By everywhere I mean “everywhere a North American is likely to travel in the world.” But also many other places. In areas where travelers congregate, inevitably wiley local entrepreneurs recognize the market opportunity, and Internet cafés — sometimes dozens of them — spring up around traveler populated areas. And in areas where there are fewer travellers, there is often less local infrastructure, and therefore more of a need for shared Internet access. Which travelers can also use.
My experience of the world is hardly complete, of course. But I’ve found Internet access readily available in the Czech Republic, Thailand, Spain, Germany, the U.K., Croatia, Slovenia, Italy, and all across the U.S.

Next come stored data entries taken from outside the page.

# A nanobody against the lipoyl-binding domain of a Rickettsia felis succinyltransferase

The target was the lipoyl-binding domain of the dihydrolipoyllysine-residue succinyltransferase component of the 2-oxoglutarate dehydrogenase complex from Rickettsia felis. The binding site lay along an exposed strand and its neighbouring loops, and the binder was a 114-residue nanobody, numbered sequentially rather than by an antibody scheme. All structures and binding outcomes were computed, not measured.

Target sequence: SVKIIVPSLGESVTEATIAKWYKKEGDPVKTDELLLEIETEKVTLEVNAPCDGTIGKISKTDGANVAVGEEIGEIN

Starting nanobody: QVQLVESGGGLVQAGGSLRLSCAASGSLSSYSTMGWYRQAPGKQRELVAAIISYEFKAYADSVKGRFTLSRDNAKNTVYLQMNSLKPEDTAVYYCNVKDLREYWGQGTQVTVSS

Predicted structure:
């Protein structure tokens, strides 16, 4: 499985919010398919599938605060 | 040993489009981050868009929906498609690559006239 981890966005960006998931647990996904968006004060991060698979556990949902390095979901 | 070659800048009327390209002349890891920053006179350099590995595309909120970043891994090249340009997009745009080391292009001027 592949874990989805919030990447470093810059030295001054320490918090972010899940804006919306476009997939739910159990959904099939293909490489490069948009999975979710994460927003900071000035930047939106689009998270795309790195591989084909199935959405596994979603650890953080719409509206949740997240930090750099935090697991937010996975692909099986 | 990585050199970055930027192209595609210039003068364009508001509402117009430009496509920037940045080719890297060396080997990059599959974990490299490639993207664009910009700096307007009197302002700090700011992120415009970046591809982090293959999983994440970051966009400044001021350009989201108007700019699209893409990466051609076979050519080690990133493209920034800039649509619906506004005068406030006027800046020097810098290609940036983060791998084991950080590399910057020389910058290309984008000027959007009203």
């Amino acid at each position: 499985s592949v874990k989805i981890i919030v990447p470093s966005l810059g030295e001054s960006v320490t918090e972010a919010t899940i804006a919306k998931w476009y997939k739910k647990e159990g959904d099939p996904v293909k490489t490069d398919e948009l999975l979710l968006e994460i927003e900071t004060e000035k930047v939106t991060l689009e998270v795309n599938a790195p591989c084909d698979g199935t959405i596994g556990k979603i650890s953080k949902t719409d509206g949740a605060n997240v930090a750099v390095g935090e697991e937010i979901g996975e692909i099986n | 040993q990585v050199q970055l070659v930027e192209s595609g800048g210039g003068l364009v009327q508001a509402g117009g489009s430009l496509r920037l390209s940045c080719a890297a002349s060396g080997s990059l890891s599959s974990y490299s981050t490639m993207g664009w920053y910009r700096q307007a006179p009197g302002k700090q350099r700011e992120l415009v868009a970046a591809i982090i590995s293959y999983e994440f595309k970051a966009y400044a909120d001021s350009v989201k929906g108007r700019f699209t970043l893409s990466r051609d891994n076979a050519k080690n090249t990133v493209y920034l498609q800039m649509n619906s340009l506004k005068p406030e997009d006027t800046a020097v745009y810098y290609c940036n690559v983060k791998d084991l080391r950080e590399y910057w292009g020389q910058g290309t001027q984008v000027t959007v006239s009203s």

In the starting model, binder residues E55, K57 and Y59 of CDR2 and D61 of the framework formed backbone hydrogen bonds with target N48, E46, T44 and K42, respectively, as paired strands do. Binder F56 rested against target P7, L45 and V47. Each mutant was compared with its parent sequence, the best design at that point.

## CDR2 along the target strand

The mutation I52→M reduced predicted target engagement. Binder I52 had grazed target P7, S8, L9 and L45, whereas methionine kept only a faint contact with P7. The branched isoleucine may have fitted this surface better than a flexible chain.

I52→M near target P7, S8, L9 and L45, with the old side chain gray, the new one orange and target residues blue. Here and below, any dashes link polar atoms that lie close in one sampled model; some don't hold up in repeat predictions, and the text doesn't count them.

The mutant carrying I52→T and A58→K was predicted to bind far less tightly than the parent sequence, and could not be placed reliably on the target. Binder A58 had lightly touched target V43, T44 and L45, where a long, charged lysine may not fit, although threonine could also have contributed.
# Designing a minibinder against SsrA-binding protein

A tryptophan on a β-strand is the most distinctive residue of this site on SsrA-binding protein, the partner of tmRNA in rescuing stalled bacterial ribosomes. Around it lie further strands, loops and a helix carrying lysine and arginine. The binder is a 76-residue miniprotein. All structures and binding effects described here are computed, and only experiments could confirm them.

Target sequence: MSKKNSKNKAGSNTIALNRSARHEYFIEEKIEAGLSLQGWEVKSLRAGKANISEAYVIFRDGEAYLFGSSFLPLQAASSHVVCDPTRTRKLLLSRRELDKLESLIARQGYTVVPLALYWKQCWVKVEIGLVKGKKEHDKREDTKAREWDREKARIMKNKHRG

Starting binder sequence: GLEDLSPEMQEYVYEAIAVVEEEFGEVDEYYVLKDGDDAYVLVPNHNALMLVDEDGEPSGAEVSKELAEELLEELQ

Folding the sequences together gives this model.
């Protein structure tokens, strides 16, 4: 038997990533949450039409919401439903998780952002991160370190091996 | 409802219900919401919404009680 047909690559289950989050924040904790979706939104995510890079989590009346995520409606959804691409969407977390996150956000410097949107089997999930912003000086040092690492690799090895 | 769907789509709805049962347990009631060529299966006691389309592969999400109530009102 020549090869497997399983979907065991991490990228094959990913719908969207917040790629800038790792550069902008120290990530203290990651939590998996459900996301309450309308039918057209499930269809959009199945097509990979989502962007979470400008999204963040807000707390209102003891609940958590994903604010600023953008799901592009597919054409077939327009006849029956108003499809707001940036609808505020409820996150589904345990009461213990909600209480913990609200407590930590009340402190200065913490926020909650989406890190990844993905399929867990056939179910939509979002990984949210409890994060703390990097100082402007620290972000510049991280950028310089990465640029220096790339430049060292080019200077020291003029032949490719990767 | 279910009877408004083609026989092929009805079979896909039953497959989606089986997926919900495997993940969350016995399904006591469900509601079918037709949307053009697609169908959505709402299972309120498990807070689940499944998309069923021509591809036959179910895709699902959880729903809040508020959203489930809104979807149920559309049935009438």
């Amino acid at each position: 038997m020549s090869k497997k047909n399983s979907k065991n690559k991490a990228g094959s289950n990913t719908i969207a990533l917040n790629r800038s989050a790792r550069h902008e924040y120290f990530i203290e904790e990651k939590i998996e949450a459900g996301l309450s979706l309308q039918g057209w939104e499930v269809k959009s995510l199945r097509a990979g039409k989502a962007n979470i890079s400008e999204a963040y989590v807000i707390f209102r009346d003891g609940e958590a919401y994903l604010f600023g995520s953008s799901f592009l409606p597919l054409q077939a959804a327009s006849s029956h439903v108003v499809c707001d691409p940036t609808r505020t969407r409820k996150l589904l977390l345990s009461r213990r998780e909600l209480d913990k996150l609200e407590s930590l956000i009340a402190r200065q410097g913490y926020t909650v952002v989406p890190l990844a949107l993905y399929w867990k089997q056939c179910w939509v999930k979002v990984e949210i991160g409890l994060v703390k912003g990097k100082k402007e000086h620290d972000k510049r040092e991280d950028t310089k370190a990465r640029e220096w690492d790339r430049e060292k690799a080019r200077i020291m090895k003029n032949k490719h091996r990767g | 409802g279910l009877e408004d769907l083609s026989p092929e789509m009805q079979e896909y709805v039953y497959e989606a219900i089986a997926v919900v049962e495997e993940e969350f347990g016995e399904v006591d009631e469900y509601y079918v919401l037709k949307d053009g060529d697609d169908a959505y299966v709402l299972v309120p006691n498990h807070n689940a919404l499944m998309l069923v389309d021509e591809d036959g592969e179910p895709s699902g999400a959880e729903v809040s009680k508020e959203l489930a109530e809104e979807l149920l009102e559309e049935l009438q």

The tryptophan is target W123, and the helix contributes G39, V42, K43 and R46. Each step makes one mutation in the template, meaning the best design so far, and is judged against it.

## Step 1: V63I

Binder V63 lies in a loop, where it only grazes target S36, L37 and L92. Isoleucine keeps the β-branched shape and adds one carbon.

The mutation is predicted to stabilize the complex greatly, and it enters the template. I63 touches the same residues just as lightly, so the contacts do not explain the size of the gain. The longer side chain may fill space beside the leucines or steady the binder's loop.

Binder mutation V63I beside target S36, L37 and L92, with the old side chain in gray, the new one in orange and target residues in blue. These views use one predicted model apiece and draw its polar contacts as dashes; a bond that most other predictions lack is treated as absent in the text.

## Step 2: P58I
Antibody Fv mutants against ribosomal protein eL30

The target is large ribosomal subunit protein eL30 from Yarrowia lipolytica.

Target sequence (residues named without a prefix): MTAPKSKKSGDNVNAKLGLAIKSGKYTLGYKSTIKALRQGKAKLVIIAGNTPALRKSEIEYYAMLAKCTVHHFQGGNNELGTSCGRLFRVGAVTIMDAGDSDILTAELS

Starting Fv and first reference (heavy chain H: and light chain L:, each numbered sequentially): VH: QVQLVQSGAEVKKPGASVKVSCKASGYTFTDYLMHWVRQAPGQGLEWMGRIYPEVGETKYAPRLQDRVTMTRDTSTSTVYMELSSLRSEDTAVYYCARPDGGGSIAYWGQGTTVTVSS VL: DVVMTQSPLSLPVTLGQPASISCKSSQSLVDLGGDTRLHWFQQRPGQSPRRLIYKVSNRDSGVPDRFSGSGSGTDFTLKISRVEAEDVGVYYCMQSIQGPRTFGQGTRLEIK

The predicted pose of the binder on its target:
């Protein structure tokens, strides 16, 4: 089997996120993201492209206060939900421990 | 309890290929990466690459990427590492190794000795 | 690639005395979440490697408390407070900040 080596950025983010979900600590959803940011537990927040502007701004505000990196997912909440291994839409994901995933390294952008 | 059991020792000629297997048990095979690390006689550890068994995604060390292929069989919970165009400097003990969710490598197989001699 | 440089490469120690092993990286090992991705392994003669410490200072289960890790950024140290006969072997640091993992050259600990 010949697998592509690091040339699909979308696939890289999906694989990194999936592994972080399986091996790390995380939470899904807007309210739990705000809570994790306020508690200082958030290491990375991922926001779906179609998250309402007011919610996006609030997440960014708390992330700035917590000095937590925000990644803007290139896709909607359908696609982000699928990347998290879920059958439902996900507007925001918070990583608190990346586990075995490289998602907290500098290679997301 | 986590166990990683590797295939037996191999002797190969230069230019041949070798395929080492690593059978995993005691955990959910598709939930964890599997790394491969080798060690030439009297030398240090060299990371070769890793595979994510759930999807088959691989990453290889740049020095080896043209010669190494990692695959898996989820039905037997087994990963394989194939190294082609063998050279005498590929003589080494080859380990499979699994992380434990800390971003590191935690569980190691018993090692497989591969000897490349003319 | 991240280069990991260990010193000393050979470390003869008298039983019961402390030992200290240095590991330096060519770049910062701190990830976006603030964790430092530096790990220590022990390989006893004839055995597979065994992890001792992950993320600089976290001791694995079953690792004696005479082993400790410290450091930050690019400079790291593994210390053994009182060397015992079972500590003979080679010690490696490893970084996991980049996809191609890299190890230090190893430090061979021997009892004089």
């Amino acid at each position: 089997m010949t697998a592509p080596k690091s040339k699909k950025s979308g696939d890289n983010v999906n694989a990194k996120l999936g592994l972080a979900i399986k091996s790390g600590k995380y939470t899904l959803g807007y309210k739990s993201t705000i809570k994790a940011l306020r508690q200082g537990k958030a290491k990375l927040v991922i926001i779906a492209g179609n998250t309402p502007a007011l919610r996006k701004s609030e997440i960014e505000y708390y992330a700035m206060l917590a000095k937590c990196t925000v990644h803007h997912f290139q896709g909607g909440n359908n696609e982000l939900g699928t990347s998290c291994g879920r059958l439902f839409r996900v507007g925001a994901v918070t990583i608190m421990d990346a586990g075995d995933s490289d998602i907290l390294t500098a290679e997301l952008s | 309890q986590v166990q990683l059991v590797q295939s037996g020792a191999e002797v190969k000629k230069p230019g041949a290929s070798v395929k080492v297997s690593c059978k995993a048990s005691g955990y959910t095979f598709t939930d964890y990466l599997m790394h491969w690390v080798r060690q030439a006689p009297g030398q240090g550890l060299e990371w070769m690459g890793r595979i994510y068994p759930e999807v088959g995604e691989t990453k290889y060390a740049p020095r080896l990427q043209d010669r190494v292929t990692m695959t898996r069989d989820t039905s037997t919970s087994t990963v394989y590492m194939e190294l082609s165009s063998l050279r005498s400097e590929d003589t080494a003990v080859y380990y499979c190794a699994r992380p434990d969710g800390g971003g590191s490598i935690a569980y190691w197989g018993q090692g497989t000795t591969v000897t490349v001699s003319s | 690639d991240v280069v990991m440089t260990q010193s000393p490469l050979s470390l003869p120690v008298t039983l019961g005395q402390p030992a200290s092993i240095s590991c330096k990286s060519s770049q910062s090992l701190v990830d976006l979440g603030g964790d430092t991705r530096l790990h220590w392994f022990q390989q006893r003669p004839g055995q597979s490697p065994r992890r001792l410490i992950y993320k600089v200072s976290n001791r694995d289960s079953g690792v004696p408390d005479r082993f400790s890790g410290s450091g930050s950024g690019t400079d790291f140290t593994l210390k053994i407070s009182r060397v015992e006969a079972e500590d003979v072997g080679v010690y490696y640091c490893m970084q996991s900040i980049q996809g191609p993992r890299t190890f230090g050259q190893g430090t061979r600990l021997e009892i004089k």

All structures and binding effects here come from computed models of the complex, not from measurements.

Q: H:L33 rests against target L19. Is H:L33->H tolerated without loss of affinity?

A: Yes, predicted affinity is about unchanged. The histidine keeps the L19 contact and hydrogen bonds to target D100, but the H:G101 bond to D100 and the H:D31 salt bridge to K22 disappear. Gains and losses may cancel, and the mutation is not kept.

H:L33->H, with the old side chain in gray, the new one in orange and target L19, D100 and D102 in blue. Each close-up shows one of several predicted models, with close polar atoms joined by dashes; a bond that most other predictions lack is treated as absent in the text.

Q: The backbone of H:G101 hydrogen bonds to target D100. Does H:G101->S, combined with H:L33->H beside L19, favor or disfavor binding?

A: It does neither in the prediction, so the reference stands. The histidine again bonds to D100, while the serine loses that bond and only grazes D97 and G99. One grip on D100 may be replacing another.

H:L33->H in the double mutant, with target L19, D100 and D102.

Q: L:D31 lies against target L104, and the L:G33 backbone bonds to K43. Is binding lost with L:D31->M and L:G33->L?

On our recent trip, for example, we used the Internet in a café in downtown Zagreb (14.70 kuna/hour), a hotel in the small town Kutina, Croatia (18 kuna/hour), a café on the 7th floor of an old building overlooking the harbour in Split, Croatia (16 kuna/hour), a late-night storefront operation in Ancona, Italy (1 euro/30 minutes), and a small shop that sold everything from phone cards to fax access to photocopying across from the train station in Ancona (1 euro/20 minutes). There are 5 kunas to a Canadian dollar as I write this, and a Euro is worth about $1.59CDN.
Access was sometimes fast and sometimes slow, but generally quite reliable. The machines were all Windows-based, with Internet Explorer installed, and sometimes Netscape. Sometimes America Online Instant Messenger was installed; other times I ran the “AIM Express,” which you can run from within a web browser from aim.com. Although I didn’t need to use it, there was usually Microsoft Word, and sometimes Excel installed. I checked my email through a web-based client, updated my website, and even used a Java-based SSH client to connect to servers when it was required a couple of times.
The only technical walls I ran into were in Air Canada lounges, and one of the Internet cafés, where, for some reason, I couldn’t connect to secure webservers that required a username and password: I would get prompted for this information, but as soon as I entered the username, the password field would get “greyed out” and I wouldn’t be able to enter anything there.
The interesting thing about all this access, everywhere, is that, short of checking my email, and looking up small things like air travel departure times, I’ve found, more and more, that the world of Internet holds far less appeal when traveling than when at home. What interest is the constant technical chatter on /. when there’s interesting food to eat, and interesting sites to see?